I really like it, bar one or two things. The first one is that I wouldn’t want to use it for books to keep, as I’m extremely unsure I’d still be able to open those in, say, 20 years (and yes, I’m the kind of person who would like to keep books for 20 years). The second, somewhat related problem with ebooks, is that searching is kind of awkward. You can’t really flip the pages, and if you happen to be looking for a specific passage without wanting to read the whole book in sequence, you’re sort of stuck. Even going to a specific page number is a pain in the neck. (I suppose a search function with a proper keyboard could fix some of that, but I still miss being able to flip through the physical pages. Funny).
And the third, and last problem…
Well, it doesn’t really have to do with the ebook reader, per se. It has to do with ebooks. See, I’d be quite ready to buy them and pay for them–but I’m not allowed to. Many sites on the internet (fictionwise, I’m looking at you) will only sell to visitors from a certain country. The reasoning, I presume, goes something like this: I live in France, so I’m only allowed to buy from French sellers. Who, you wouldn’t know, sell books in French, because that’s what they have the right to sell. Which is great, but I happen to be a little weird linguistically speaking, and I want to read in English (or Spanish. Or whatever). And I know or suspect those US/Canadian sites don’t have the right to sell books in France, but it’s really dumb. The French shops sell the translated French version, and I don’t want that, I want the original, and I just can’t buy it. It’s a little like showing up in a shop with cash, and being told they don’t want to see my kind of people here. Now, all of this made sense at the time we had physical stuff, but in the days of the internet… For ebooks, selling rights by country feels outdated, real fast (not to mention really annoying. I’ve never been so sorely tempted to pirate stuff). Rights by language would be smarter, but I’m sure it’s a lot easier to say than to iron out legally speaking.

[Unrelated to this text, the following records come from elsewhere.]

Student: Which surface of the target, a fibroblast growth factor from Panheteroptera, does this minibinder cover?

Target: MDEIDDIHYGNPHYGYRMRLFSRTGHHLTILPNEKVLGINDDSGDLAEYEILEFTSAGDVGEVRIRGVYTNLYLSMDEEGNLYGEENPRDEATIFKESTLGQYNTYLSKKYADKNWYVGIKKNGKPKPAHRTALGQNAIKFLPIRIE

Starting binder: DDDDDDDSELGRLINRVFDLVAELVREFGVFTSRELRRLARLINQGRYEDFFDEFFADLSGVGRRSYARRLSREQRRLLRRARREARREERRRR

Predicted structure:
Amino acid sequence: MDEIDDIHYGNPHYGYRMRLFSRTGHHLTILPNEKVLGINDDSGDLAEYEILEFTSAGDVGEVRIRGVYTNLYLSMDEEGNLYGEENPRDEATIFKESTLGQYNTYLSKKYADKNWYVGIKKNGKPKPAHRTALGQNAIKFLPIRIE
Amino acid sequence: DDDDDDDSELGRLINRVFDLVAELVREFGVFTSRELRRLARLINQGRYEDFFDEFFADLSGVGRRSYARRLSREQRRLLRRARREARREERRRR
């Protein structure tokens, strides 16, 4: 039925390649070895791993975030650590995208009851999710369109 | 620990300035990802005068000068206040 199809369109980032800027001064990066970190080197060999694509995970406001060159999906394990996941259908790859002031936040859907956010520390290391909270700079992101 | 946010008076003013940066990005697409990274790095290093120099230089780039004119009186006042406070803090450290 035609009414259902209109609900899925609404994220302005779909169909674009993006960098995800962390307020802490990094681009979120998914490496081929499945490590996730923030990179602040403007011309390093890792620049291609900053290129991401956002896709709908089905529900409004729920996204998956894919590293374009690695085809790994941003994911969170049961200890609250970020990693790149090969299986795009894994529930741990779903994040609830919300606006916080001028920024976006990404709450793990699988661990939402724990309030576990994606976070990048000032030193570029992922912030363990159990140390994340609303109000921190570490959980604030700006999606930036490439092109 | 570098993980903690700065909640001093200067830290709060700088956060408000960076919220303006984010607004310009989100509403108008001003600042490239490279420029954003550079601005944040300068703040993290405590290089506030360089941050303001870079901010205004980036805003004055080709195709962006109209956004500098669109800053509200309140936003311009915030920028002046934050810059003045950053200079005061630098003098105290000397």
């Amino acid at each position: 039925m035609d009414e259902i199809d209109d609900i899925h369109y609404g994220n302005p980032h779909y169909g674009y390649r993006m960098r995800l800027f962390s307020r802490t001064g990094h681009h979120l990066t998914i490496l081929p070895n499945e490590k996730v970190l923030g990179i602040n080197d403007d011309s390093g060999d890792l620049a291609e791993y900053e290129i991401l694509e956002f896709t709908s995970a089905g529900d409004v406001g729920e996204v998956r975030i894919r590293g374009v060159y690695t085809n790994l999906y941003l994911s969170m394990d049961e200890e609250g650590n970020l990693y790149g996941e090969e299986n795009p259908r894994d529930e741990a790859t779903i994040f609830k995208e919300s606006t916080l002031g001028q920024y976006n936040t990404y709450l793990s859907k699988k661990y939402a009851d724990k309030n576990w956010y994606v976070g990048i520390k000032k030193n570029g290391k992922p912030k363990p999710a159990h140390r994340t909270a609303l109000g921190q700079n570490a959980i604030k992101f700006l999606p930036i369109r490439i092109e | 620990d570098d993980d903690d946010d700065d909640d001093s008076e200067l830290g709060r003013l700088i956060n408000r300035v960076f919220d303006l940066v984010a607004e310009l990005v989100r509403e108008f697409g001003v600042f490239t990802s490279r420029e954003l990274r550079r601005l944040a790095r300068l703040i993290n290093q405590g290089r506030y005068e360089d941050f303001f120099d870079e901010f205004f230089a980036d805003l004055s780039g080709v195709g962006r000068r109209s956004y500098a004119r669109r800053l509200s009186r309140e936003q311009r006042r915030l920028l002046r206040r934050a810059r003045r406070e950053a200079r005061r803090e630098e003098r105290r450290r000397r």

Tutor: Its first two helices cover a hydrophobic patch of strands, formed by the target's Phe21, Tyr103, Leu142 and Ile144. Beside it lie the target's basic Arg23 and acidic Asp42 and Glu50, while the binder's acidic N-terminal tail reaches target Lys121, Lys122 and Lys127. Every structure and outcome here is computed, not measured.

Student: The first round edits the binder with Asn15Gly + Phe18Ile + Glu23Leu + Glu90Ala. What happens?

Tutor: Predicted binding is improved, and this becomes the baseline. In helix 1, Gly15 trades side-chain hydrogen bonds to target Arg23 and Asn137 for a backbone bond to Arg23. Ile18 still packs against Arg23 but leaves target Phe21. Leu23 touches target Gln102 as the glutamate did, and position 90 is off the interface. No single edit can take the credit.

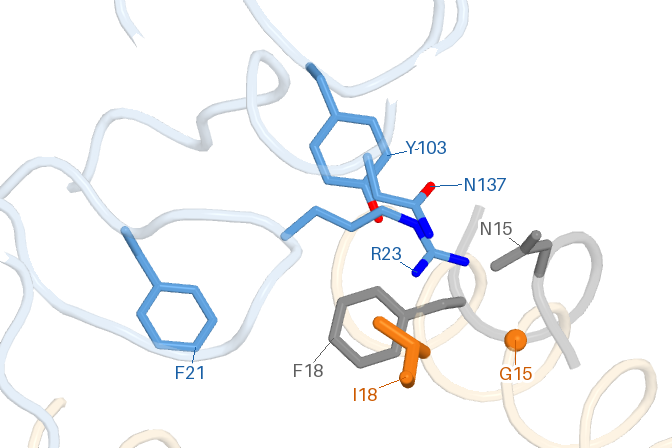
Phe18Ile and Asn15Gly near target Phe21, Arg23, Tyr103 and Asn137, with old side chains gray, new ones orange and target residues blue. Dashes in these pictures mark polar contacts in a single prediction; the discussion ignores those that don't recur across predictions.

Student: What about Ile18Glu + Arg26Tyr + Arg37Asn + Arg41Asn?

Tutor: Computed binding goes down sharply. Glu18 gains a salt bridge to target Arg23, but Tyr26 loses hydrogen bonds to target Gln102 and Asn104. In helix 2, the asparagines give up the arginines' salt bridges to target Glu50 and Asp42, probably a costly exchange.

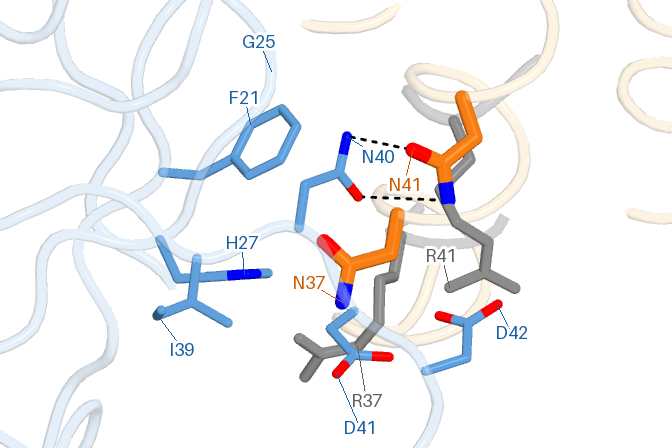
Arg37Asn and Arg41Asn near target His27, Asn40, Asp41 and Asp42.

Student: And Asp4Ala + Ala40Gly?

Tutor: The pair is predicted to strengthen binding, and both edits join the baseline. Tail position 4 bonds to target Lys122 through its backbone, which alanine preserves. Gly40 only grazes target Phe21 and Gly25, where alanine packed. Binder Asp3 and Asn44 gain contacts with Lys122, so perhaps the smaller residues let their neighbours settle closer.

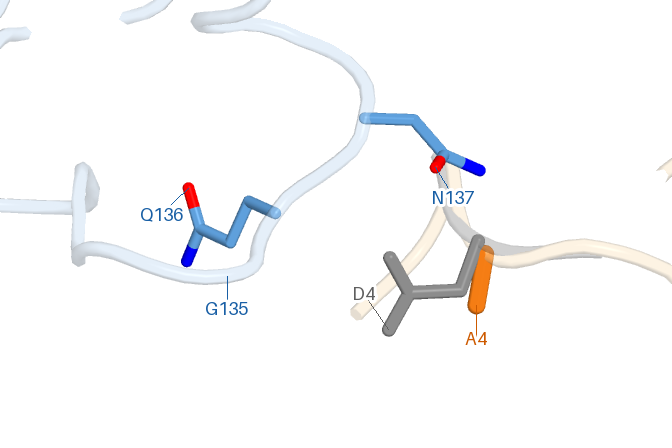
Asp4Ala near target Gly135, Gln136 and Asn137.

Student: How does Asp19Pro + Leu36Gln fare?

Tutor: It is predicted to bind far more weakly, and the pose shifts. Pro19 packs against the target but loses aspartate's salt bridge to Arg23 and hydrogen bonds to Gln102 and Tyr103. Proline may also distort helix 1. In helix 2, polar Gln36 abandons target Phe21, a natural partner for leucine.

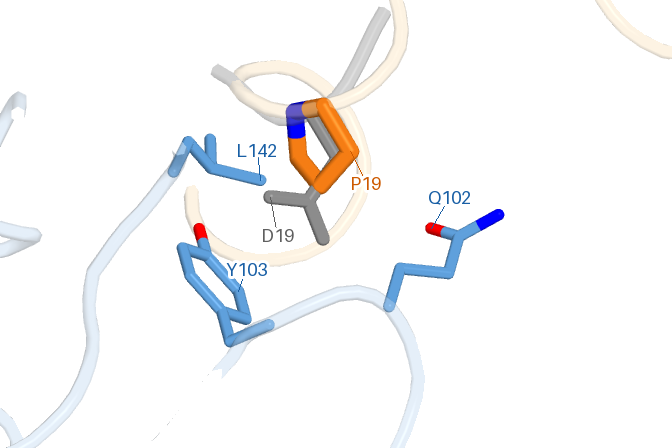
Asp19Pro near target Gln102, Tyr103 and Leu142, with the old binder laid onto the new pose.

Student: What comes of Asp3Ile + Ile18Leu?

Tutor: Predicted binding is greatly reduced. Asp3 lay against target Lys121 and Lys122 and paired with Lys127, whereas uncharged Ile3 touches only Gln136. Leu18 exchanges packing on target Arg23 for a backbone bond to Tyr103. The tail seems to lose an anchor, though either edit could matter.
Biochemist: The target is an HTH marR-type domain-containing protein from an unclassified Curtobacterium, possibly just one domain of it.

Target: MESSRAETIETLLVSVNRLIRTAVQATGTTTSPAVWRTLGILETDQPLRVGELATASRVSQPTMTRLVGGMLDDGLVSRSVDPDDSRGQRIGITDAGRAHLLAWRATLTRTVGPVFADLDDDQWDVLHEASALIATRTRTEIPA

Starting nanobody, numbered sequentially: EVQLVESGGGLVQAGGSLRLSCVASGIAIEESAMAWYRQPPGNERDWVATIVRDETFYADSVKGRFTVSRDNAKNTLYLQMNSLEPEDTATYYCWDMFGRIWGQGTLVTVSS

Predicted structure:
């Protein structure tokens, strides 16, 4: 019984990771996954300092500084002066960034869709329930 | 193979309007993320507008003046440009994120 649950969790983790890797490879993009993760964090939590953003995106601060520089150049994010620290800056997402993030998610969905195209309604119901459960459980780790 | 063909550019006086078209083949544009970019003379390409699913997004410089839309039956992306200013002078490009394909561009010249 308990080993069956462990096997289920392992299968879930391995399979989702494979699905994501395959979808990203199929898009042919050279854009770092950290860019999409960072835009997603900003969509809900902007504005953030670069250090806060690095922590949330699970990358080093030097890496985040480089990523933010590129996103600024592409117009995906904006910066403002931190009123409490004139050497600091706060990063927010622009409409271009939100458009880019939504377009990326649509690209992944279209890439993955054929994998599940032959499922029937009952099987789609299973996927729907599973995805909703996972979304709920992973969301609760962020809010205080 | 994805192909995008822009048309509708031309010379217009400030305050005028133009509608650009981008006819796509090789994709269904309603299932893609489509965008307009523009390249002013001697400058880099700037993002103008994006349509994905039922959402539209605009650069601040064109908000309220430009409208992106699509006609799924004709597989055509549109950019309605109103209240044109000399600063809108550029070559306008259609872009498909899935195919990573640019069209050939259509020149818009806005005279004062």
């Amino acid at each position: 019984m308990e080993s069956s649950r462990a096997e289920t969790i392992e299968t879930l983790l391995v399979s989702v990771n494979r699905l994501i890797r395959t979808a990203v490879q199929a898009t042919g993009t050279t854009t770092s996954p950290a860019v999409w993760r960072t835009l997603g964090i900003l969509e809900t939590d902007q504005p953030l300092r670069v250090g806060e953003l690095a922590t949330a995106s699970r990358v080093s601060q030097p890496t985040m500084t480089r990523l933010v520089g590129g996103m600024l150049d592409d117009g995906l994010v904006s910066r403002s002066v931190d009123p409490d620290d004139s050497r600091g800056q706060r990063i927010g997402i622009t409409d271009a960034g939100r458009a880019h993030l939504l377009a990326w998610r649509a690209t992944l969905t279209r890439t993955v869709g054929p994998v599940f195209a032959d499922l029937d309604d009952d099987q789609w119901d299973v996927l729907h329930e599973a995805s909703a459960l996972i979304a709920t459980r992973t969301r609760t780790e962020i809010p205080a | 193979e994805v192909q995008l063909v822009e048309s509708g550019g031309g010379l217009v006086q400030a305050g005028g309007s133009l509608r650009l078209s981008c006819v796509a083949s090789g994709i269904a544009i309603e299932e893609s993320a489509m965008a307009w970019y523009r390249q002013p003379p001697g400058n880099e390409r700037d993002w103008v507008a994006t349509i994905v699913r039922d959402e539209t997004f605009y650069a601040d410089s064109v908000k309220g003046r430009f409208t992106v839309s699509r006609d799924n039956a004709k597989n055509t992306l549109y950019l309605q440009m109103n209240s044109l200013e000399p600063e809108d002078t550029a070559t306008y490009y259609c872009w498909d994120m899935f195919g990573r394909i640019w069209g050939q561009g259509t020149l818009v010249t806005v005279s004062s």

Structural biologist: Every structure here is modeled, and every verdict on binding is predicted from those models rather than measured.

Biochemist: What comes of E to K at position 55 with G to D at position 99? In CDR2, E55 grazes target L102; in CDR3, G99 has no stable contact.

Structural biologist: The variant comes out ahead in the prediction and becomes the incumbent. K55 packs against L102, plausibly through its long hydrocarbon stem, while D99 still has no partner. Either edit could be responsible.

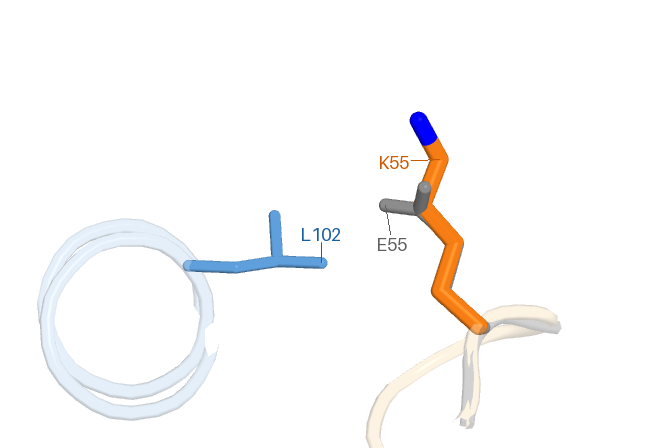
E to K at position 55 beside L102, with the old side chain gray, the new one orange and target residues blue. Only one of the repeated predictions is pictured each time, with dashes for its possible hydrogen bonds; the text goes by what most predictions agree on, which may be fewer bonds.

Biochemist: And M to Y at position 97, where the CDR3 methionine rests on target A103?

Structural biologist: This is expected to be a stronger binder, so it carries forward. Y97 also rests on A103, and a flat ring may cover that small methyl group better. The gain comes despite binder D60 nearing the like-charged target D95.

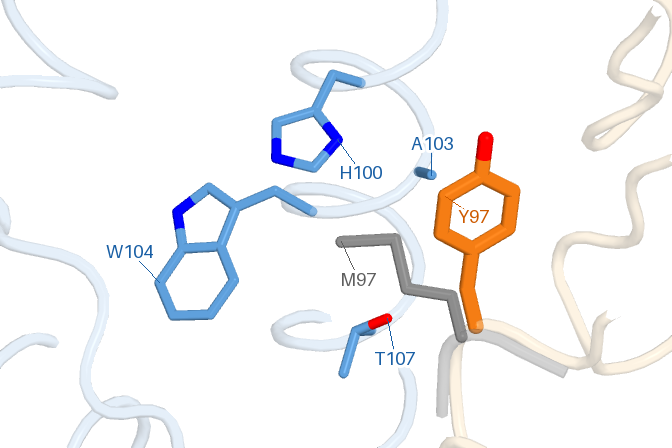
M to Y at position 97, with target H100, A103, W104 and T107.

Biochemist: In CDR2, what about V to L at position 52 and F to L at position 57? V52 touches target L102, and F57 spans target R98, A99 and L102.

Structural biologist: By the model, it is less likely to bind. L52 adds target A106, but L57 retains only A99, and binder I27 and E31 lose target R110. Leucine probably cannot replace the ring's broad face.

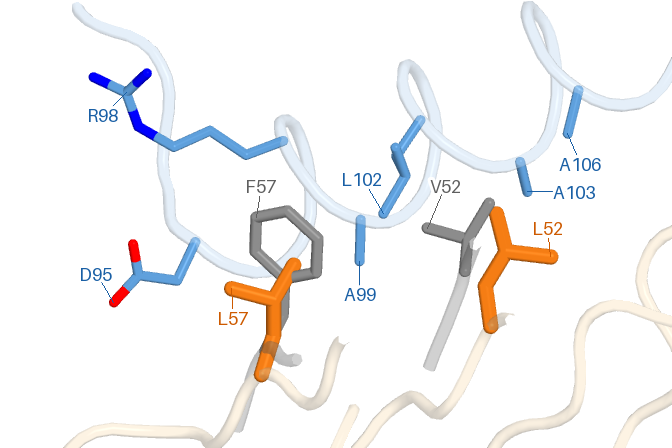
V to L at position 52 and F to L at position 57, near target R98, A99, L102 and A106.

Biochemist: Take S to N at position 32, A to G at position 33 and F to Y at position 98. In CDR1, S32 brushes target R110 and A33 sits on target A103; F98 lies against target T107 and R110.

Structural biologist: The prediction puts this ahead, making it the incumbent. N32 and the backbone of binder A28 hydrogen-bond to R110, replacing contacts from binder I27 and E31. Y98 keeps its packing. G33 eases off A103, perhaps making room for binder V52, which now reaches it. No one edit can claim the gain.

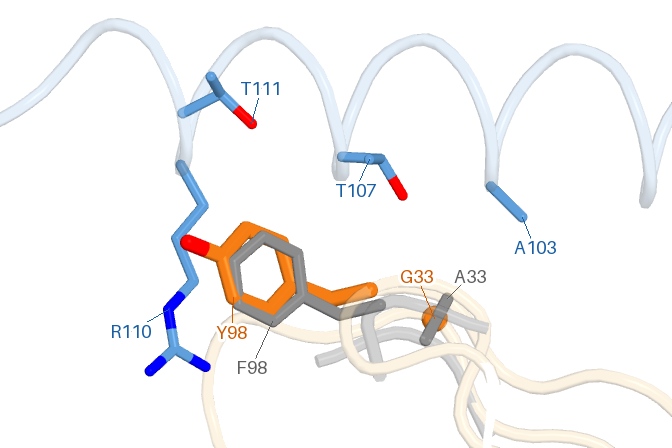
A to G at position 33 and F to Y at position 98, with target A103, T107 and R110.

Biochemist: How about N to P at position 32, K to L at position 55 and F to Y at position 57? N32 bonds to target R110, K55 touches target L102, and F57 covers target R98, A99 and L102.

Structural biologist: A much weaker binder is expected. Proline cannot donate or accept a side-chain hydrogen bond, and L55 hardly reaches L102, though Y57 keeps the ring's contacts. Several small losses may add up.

Whatever the case, I sure hope this can be sorted out in a smart way (ie, not the way they sorted out the DVDs, which leaves me unable to get English subtitles for Japanese anime unless I buy the UK version. Because everybody in France only wants French subtitles, right? *grr*).
Rant aside (and this isn’t a problem with the device, more with the lay of the land at the moment), this is a terrific little machine. Does what it says on the can, and I’m not regretting the purchase. I just don’t think I’m going to use it for books I’m going to be rereading heavily in the next few years. I’ll get the paper version for those.
Afterword: so where am I getting my books? At the moment, I’m buying from Baen’s webscriptions, one of the few places that sells DRM-free and worldwide. I’m also told that Waterstone’s sells DRM-ed books to any country, but I haven’t tried yet. I’m also downloading a lot of stuff from gutenberg, for free, and from magazines like Tor.com, which has EPUB versions of all their short stories. And I read a lot of the freebies I got from various sources (Hugo voter’s package, Nebula Awards shortlist through SFWA, …).